Aku gak berani natap mata bang Uki. Aku ngerasa tatapannya aneh. Malah sekarang nunduk sambil meremas jari. Kaki pun ikut gemetaran, lemas juga.
Lidahku jadi kaku, gak tahu harus ngomong apa. Yang pasti bingung campur malu. Jadi, sampai beberapa waktu, cuma bisa diam membisu.
"Lily pikirkan saja dulu, besok saya tunggu jawabannya. Jangan terlalu lama berpikir sebab waktumu untuk kembali tinggal di sana sebentar lagi."
Besok? Cepat amat ngasih waktu berpikirnya. Ini'kan bukan perkara main-main. Nikah, loh, nikah. Sama orang yang baru kenal sebulan. Mana preman lagi.
Duh, gimana, ya?
Setelah mengatakan hal tersebut, bang Uki pergi. Meski punggungnya tak terlihat lagi, aku tetap mengarahkan pandangan ke jalan raya. Bukan melihat laju kendaraan, tapi tatapan jauh menembus batas badan jalan.
"Lily, bener 'kan bang Uki naksir kamu! Terima aja lamarannya. Kasih syarat dia harus mau berubah, gitu!" ucap mba Kartina yang sekarang sudah berdiri di dekatku. Tentu saja ia mendengar percakapan tadi sebab lapaknya tepat ada di sebelah warung es ini.
Wanita super kepo ini tentu takkan mau ketinggalan berita terkini. Telinganya dipasang tinggi-tinggi biar dapat menangkap informasi, terutama berita tentang bang Uki.

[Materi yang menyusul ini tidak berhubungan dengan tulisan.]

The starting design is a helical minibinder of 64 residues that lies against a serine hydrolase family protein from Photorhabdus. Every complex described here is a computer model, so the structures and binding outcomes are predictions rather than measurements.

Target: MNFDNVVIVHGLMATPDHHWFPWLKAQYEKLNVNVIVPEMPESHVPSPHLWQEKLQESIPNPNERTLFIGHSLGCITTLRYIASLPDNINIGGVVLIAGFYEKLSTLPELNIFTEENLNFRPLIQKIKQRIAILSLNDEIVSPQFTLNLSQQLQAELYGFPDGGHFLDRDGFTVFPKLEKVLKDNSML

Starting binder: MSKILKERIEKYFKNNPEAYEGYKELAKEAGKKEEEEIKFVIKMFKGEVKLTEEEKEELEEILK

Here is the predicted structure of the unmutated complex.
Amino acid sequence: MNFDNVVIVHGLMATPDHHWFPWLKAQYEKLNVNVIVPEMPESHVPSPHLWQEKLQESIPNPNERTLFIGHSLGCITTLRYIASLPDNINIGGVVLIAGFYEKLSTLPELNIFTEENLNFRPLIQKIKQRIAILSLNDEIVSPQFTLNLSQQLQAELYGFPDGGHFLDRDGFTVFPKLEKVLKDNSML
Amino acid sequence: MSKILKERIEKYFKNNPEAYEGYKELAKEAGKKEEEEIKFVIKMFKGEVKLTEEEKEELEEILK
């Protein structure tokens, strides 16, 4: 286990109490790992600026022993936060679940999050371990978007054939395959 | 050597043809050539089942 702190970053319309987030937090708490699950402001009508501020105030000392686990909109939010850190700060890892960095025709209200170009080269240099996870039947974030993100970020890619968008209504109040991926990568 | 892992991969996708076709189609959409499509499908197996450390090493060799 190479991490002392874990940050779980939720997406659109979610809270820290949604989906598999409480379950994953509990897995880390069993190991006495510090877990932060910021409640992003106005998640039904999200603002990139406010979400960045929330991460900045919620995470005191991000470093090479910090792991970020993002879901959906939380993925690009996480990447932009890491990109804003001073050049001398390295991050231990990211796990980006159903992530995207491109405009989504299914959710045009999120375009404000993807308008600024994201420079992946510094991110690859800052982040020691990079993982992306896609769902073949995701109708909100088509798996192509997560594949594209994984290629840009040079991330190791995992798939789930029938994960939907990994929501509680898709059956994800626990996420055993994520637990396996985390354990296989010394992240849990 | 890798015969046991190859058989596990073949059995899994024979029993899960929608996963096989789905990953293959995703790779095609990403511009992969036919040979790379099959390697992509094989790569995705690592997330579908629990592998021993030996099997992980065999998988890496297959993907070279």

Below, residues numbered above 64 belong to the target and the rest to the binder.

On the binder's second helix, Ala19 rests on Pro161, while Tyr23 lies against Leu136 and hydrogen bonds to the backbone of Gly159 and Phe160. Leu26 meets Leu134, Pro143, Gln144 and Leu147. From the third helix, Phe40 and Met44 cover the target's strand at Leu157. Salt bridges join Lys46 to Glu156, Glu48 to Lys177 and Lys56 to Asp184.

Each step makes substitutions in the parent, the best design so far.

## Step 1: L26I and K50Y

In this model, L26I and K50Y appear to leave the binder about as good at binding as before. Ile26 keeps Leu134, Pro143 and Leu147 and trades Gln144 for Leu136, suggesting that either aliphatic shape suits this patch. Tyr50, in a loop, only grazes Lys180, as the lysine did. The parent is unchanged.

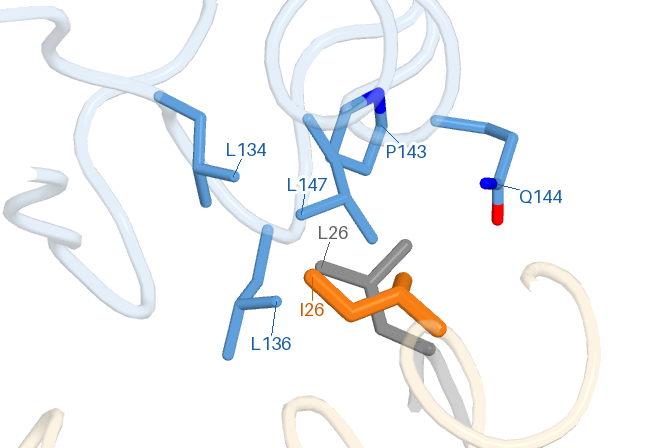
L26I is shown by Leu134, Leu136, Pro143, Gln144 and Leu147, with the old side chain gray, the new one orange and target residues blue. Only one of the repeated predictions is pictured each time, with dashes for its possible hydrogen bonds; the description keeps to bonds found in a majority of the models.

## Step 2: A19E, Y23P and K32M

"Heh, heh, mosok maen terima. Ini soal nikah, harus dipikir matang-matang!" sanggah mas Yono yang juga menghampiri. Lelaki itu kemudian memberi nasehat agar aku memikirkan matang-matang lamaran bang Uki. Jangan ceroboh memutuskan sebab ini hal tak main-main.
Lalu, para pedagang lain ikut kepo dengan obrolan mba Kartina dan mas Yono selanjutnya . Mereka pun saling memberi pendapat.
Aku? Hanya mendengarkan obrolan sambil duduk dikelilingi para pedagang
*
Malam ini mataku gak bisa diajak kompromi. Padahal badan udah cape, tapi gak bisa tidur juga. Udah dipejamkan, tetap aja dibuka lagi.
Lamaran bang Uki lah alasan mengapa kondisiku jadi begini. Gelisah gak berhenti-berhenti. Badan dimiring ke kanan dan kiri biar dapat posisi nyaman, ternyata gak dapat-dapat.
Yang membuatku ragu bukan kondisi ekonomi bang Uki. Selama ini tahunya dia gak punya usaha mandiri dan bukan pegawai juga. Tepatnya pengangguran. Atau fisik yang mungkin ditakuti perempuan. Rambut panjang, kumis dan jenggot lebat. Belum lagi sorot matanya tajam dipadu badan tinggi besar. Sekali liat bisa bergidik badan.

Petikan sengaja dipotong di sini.